Renowned for his documentary Fahrenheit 9/11 in which he took on the Bush Administration over the war in Iraq, Moore’s latest target is the health care industry.

Work on the film, Sicko, has been in progress since 2004 and it is finally expected to be premiered later this year but already speculation about its content has put the industry on the offensive.

If executives at health care companies worry they might come off badly in the film, Moore’s letter leaves little doubt: “Have you ever found yourself getting ready to file for bankruptcy because you can’t pay your kid’s hospital bill, and then you say to yourself: ‘Boy, I sure would like to be in Michael Moore’s health care movie!’?”

Moore says he will read every letter: “…if you have been abused in any way by this sick, greedy, grubby system and it has caused you or your loved ones great sorrow and pain, let me know.”

Executives in the US admit the forthcoming film is a cause for concern but most are resigned to the fact that Moore is unlikely to take a balanced approach.

“It [the film] is a concern… but Michael Moore has very little credibility with mainstream Americans,” says Ken Johnson, the senior vice president of the trade group Pharmaceutical Research & Manufacturers of America. “For every horror story Michael Moore produces, we can produce 1,000 success stories, but he’s not interested in them.”

Nevertheless, it is not just Moore who is on the attack.
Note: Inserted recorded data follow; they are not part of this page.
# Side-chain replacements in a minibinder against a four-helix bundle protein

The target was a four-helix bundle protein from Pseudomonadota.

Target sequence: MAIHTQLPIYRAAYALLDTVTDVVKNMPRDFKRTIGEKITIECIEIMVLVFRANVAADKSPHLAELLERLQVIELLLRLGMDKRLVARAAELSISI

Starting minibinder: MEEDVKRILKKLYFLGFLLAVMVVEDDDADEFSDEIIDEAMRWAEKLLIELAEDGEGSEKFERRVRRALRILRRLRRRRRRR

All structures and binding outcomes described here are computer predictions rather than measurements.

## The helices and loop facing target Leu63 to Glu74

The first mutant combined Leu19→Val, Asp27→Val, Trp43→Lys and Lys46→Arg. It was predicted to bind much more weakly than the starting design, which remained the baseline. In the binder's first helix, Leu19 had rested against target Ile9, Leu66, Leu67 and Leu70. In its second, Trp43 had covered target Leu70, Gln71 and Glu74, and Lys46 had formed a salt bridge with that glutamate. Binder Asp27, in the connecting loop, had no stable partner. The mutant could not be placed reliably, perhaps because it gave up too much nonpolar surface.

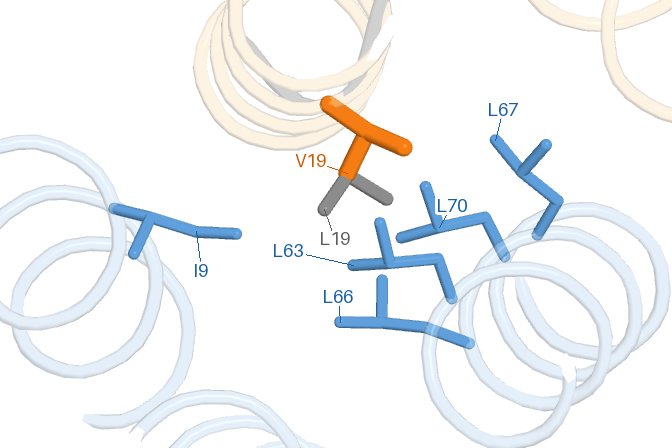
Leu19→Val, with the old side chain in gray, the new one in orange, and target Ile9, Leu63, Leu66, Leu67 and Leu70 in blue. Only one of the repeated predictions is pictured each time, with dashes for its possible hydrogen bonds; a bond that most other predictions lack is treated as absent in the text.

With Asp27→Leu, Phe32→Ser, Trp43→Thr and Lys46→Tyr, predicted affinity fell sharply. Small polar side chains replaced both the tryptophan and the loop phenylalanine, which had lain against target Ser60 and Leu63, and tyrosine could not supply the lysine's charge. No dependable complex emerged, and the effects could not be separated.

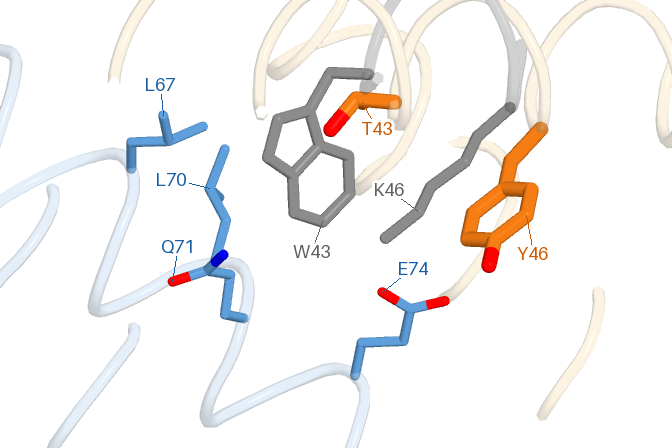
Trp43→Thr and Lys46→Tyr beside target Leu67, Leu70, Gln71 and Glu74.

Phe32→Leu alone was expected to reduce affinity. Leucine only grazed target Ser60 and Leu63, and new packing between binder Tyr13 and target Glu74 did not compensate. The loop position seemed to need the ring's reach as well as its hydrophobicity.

Other films such as The Constant Gardener, based on the novel by John Le Carré about corruption in the industry in Africa and which won Britain’s Rachel Weisz an Oscar as Best Supporting Actress last month, and the book Hard Sell: The Evolution of a Viagra Salesman, by a former Pfizer employee, have only added to the industry’s woes.

Actual drug scandals, such as the withdrawal by Merck of Vioxx, its pain reliever, two years ago after concerns about side-effects and which has triggered widespread litigation against the company, have not helped the industry’s relations with the public.

Most executives privately admit that industry still has problems communicating what it does and that it is not just plain greedy. According to Johnson, unrelated to Moore’s film, the industry has itself become more aggressive in responding to criticism.

Among other things, the association has signed Montel Williams, an Emmy-winning syndicated talk show host, to help promote awareness of existing drug assistance programmes. The efforts have paid off: according to Johnson, in the past six months, the industry has improved its “favourability” rating from 45 per cent to 54 per cent.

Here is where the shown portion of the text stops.